EXCERPTED DATA =
──────
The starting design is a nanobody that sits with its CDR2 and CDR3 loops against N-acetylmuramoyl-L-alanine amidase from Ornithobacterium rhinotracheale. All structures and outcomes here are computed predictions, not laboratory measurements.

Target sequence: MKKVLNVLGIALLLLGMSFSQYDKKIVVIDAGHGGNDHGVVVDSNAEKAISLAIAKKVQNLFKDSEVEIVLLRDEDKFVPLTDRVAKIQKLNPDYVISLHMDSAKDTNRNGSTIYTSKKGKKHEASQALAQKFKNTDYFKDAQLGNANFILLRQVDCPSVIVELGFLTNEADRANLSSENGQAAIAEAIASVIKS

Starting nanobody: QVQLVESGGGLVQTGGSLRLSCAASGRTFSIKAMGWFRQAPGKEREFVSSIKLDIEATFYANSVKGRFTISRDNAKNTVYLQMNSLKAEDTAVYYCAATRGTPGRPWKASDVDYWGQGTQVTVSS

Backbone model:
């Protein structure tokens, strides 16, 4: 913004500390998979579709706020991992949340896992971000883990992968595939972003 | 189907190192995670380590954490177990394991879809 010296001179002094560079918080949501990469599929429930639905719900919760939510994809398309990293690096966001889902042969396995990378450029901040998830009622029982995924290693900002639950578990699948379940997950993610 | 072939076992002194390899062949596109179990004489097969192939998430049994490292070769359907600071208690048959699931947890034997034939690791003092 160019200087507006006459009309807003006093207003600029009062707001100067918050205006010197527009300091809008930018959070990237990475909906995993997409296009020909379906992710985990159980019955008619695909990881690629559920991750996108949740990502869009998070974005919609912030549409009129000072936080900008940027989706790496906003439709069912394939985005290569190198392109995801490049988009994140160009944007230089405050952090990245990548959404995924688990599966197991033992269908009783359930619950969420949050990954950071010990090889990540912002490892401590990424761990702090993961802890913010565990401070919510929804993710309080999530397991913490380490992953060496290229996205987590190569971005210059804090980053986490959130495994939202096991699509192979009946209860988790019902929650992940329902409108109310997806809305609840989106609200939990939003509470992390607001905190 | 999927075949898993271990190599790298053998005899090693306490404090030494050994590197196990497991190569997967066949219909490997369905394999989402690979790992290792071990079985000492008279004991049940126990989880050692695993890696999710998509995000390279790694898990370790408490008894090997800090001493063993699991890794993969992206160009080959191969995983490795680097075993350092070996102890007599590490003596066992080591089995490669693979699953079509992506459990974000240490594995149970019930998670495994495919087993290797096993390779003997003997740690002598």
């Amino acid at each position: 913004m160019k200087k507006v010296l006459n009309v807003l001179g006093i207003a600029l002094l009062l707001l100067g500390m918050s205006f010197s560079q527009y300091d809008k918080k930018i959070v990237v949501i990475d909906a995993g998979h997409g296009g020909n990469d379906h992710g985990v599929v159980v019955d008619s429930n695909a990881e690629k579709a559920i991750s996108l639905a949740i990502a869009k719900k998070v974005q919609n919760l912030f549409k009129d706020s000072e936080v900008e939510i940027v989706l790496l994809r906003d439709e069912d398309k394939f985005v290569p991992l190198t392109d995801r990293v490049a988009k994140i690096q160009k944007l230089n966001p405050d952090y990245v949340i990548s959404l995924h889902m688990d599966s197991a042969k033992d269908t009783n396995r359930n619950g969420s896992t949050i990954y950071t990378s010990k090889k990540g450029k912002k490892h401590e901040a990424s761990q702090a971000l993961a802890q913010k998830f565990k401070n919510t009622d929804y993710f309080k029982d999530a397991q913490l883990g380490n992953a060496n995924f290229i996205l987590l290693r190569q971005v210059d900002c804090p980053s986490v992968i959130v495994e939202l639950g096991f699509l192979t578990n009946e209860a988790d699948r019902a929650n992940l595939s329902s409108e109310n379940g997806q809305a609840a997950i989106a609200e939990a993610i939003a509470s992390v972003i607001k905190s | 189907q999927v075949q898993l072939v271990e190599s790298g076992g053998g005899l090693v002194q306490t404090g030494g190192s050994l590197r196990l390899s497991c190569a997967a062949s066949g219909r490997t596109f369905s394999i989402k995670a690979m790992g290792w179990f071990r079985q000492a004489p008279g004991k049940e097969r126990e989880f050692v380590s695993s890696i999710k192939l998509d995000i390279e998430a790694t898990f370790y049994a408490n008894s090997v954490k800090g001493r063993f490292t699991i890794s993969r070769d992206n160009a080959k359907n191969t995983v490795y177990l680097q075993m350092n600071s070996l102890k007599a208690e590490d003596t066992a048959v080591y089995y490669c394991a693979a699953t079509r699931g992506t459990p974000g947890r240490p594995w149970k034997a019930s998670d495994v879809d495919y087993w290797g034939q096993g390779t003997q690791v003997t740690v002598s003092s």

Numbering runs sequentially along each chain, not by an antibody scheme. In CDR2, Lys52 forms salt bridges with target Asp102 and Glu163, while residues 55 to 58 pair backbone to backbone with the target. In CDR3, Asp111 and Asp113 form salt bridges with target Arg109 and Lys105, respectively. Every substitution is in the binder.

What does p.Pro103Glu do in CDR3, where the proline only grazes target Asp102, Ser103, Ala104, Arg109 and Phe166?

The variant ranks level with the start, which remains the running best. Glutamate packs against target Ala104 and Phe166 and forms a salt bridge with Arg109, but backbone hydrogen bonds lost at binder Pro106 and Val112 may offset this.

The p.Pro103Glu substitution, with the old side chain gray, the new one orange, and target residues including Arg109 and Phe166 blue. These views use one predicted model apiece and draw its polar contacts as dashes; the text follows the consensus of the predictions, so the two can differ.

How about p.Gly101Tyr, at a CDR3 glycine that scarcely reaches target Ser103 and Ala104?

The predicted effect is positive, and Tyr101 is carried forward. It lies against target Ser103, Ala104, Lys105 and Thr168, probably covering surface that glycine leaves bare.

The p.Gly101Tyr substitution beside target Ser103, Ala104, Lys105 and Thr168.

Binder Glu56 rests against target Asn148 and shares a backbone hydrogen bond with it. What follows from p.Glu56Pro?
──────
PROBLEM = From the first line down to the last, give the records again exactly.

YOUR RESPONSE =
The starting design is a nanobody that sits with its CDR2 and CDR3 loops against N-acetylmuramoyl-L-alanine amidase from Ornithobacterium rhinotracheale. All structures and outcomes here are computed predictions, not laboratory measurements.

Target sequence: MKKVLNVLGIALLLLGMSFSQYDKKIVVIDAGHGGNDHGVVVDSNAEKAISLAIAKKVQNLFKDSEVEIVLLRDEDKFVPLTDRVAKIQKLNPDYVISLHMDSAKDTNRNGSTIYTSKKGKKHEASQALAQKFKNTDYFKDAQLGNANFILLRQVDCPSVIVELGFLTNEADRANLSSENGQAAIAEAIASVIKS

Starting nanobody: QVQLVESGGGLVQTGGSLRLSCAASGRTFSIKAMGWFRQAPGKEREFVSSIKLDIEATFYANSVKGRFTISRDNAKNTVYLQMNSLKAEDTAVYYCAATRGTPGRPWKASDVDYWGQGTQVTVSS

Backbone model:
């Protein structure tokens, strides 16, 4: 913004500390998979579709706020991992949340896992971000883990992968595939972003 | 189907190192995670380590954490177990394991879809 010296001179002094560079918080949501990469599929429930639905719900919760939510994809398309990293690096966001889902042969396995990378450029901040998830009622029982995924290693900002639950578990699948379940997950993610 | 072939076992002194390899062949596109179990004489097969192939998430049994490292070769359907600071208690048959699931947890034997034939690791003092 160019200087507006006459009309807003006093207003600029009062707001100067918050205006010197527009300091809008930018959070990237990475909906995993997409296009020909379906992710985990159980019955008619695909990881690629559920991750996108949740990502869009998070974005919609912030549409009129000072936080900008940027989706790496906003439709069912394939985005290569190198392109995801490049988009994140160009944007230089405050952090990245990548959404995924688990599966197991033992269908009783359930619950969420949050990954950071010990090889990540912002490892401590990424761990702090993961802890913010565990401070919510929804993710309080999530397991913490380490992953060496290229996205987590190569971005210059804090980053986490959130495994939202096991699509192979009946209860988790019902929650992940329902409108109310997806809305609840989106609200939990939003509470992390607001905190 | 999927075949898993271990190599790298053998005899090693306490404090030494050994590197196990497991190569997967066949219909490997369905394999989402690979790992290792071990079985000492008279004991049940126990989880050692695993890696999710998509995000390279790694898990370790408490008894090997800090001493063993699991890794993969992206160009080959191969995983490795680097075993350092070996102890007599590490003596066992080591089995490669693979699953079509992506459990974000240490594995149970019930998670495994495919087993290797096993390779003997003997740690002598």
């Amino acid at each position: 913004m160019k200087k507006v010296l006459n009309v807003l001179g006093i207003a600029l002094l009062l707001l100067g500390m918050s205006f010197s560079q527009y300091d809008k918080k930018i959070v990237v949501i990475d909906a995993g998979h997409g296009g020909n990469d379906h992710g985990v599929v159980v019955d008619s429930n695909a990881e690629k579709a559920i991750s996108l639905a949740i990502a869009k719900k998070v974005q919609n919760l912030f549409k009129d706020s000072e936080v900008e939510i940027v989706l790496l994809r906003d439709e069912d398309k394939f985005v290569p991992l190198t392109d995801r990293v490049a988009k994140i690096q160009k944007l230089n966001p405050d952090y990245v949340i990548s959404l995924h889902m688990d599966s197991a042969k033992d269908t009783n396995r359930n619950g969420s896992t949050i990954y950071t990378s010990k090889k990540g450029k912002k490892h401590e901040a990424s761990q702090a971000l993961a802890q913010k998830f565990k401070n919510t009622d929804y993710f309080k029982d999530a397991q913490l883990g380490n992953a060496n995924f290229i996205l987590l290693r190569q971005v210059d900002c804090p980053s986490v992968i959130v495994e939202l639950g096991f699509l192979t578990n009946e209860a988790d699948r019902a929650n992940l595939s329902s409108e109310n379940g997806q809305a609840a997950i989106a609200e939990a993610i939003a509470s992390v972003i607001k905190s | 189907q999927v075949q898993l072939v271990e190599s790298g076992g053998g005899l090693v002194q306490t404090g030494g190192s050994l590197r196990l390899s497991c190569a997967a062949s066949g219909r490997t596109f369905s394999i989402k995670a690979m790992g290792w179990f071990r079985q000492a004489p008279g004991k049940e097969r126990e989880f050692v380590s695993s890696i999710k192939l998509d995000i390279e998430a790694t898990f370790y049994a408490n008894s090997v954490k800090g001493r063993f490292t699991i890794s993969r070769d992206n160009a080959k359907n191969t995983v490795y177990l680097q075993m350092n600071s070996l102890k007599a208690e590490d003596t066992a048959v080591y089995y490669c394991a693979a699953t079509r699931g992506t459990p974000g947890r240490p594995w149970k034997a019930s998670d495994v879809d495919y087993w290797g034939q096993g390779t003997q690791v003997t740690v002598s003092s």

Numbering runs sequentially along each chain, not by an antibody scheme. In CDR2, Lys52 forms salt bridges with target Asp102 and Glu163, while residues 55 to 58 pair backbone to backbone with the target. In CDR3, Asp111 and Asp113 form salt bridges with target Arg109 and Lys105, respectively. Every substitution is in the binder.

What does p.Pro103Glu do in CDR3, where the proline only grazes target Asp102, Ser103, Ala104, Arg109 and Phe166?

The variant ranks level with the start, which remains the running best. Glutamate packs against target Ala104 and Phe166 and forms a salt bridge with Arg109, but backbone hydrogen bonds lost at binder Pro106 and Val112 may offset this.

The p.Pro103Glu substitution, with the old side chain gray, the new one orange, and target residues including Arg109 and Phe166 blue. These views use one predicted model apiece and draw its polar contacts as dashes; the text follows the consensus of the predictions, so the two can differ.

How about p.Gly101Tyr, at a CDR3 glycine that scarcely reaches target Ser103 and Ala104?

The predicted effect is positive, and Tyr101 is carried forward. It lies against target Ser103, Ala104, Lys105 and Thr168, probably covering surface that glycine leaves bare.

The p.Gly101Tyr substitution beside target Ser103, Ala104, Lys105 and Thr168.

Binder Glu56 rests against target Asn148 and shares a backbone hydrogen bond with it. What follows from p.Glu56Pro?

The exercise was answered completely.